MATERIAL FOR THIS EXERCISE:
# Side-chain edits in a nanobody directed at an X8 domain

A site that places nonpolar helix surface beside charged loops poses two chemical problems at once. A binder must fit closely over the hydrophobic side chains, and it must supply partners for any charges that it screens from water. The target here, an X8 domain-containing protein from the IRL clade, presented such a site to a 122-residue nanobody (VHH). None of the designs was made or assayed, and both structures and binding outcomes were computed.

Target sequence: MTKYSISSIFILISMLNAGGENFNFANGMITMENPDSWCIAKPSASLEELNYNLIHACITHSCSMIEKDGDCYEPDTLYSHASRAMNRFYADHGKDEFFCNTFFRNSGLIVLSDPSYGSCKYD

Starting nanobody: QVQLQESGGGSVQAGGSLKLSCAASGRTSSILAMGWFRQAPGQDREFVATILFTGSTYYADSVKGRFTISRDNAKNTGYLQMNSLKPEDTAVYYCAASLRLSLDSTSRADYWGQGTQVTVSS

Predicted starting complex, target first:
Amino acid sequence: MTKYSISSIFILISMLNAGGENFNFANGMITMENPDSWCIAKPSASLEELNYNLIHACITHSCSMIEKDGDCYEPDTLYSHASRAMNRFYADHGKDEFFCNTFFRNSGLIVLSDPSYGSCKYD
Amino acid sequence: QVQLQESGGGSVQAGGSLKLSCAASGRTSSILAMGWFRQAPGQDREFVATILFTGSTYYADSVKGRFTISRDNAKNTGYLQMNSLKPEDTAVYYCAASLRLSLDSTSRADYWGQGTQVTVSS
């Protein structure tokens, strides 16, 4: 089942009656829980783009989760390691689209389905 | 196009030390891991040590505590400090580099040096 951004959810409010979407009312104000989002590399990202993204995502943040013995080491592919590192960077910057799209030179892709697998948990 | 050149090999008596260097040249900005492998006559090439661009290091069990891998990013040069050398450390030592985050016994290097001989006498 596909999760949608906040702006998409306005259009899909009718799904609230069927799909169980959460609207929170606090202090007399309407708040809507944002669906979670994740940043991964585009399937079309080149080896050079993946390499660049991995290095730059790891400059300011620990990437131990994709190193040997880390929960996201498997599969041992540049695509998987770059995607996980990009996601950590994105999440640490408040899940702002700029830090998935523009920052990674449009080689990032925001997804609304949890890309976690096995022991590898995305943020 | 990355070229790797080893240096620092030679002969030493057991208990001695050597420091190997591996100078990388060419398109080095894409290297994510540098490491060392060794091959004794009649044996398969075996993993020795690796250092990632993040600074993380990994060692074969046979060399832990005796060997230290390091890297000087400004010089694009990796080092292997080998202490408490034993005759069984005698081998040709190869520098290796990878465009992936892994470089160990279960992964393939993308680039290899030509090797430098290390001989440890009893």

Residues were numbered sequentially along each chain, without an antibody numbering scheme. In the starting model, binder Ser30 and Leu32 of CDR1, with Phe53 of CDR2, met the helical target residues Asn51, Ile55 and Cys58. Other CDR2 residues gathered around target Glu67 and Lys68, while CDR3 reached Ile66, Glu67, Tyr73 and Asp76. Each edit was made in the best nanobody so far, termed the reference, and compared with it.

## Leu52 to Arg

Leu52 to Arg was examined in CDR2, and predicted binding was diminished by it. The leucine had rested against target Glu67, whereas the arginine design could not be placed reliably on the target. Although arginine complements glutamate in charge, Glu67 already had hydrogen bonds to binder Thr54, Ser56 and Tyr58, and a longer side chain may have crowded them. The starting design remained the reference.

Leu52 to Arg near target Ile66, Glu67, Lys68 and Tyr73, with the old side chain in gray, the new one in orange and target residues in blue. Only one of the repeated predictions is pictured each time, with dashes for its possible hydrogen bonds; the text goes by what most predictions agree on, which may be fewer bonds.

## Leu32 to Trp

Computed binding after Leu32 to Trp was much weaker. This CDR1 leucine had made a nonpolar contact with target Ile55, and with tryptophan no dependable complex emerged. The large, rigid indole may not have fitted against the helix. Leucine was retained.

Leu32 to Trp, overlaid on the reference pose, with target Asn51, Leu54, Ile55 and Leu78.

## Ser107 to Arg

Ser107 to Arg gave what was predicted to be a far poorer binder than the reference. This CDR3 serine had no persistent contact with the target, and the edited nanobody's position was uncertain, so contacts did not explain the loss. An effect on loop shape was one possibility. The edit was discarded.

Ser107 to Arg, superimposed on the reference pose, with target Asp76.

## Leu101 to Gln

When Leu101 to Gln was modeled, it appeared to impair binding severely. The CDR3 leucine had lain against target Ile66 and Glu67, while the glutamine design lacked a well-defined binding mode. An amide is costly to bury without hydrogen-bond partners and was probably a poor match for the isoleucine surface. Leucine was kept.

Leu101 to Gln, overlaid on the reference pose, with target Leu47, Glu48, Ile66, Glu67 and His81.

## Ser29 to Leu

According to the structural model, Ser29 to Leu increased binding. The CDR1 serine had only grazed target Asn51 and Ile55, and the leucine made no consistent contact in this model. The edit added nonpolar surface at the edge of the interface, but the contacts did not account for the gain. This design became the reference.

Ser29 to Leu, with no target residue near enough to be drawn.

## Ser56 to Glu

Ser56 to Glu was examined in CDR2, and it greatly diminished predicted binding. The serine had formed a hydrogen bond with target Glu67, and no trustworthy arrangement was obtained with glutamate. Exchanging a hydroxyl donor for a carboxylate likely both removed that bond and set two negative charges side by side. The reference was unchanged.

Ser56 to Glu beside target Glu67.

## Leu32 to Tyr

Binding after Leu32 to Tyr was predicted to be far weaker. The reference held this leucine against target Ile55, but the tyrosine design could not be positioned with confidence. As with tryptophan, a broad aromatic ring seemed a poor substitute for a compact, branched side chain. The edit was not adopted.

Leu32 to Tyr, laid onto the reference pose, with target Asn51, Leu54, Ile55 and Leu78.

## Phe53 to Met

EXERCISE DIRECTIONS: Print the lines above, unchanged, from the start of the records to the line with "A site that", including that final line.

RESULT BELOW:
# Side-chain edits in a nanobody directed at an X8 domain

A site that places nonpolar helix surface beside charged loops poses two chemical problems at once. A binder must fit closely over the hydrophobic side chains, and it must supply partners for any charges that it screens from water. The target here, an X8 domain-containing protein from the IRL clade, presented such a site to a 122-residue nanobody (VHH). None of the designs was made or assayed, and both structures and binding outcomes were computed.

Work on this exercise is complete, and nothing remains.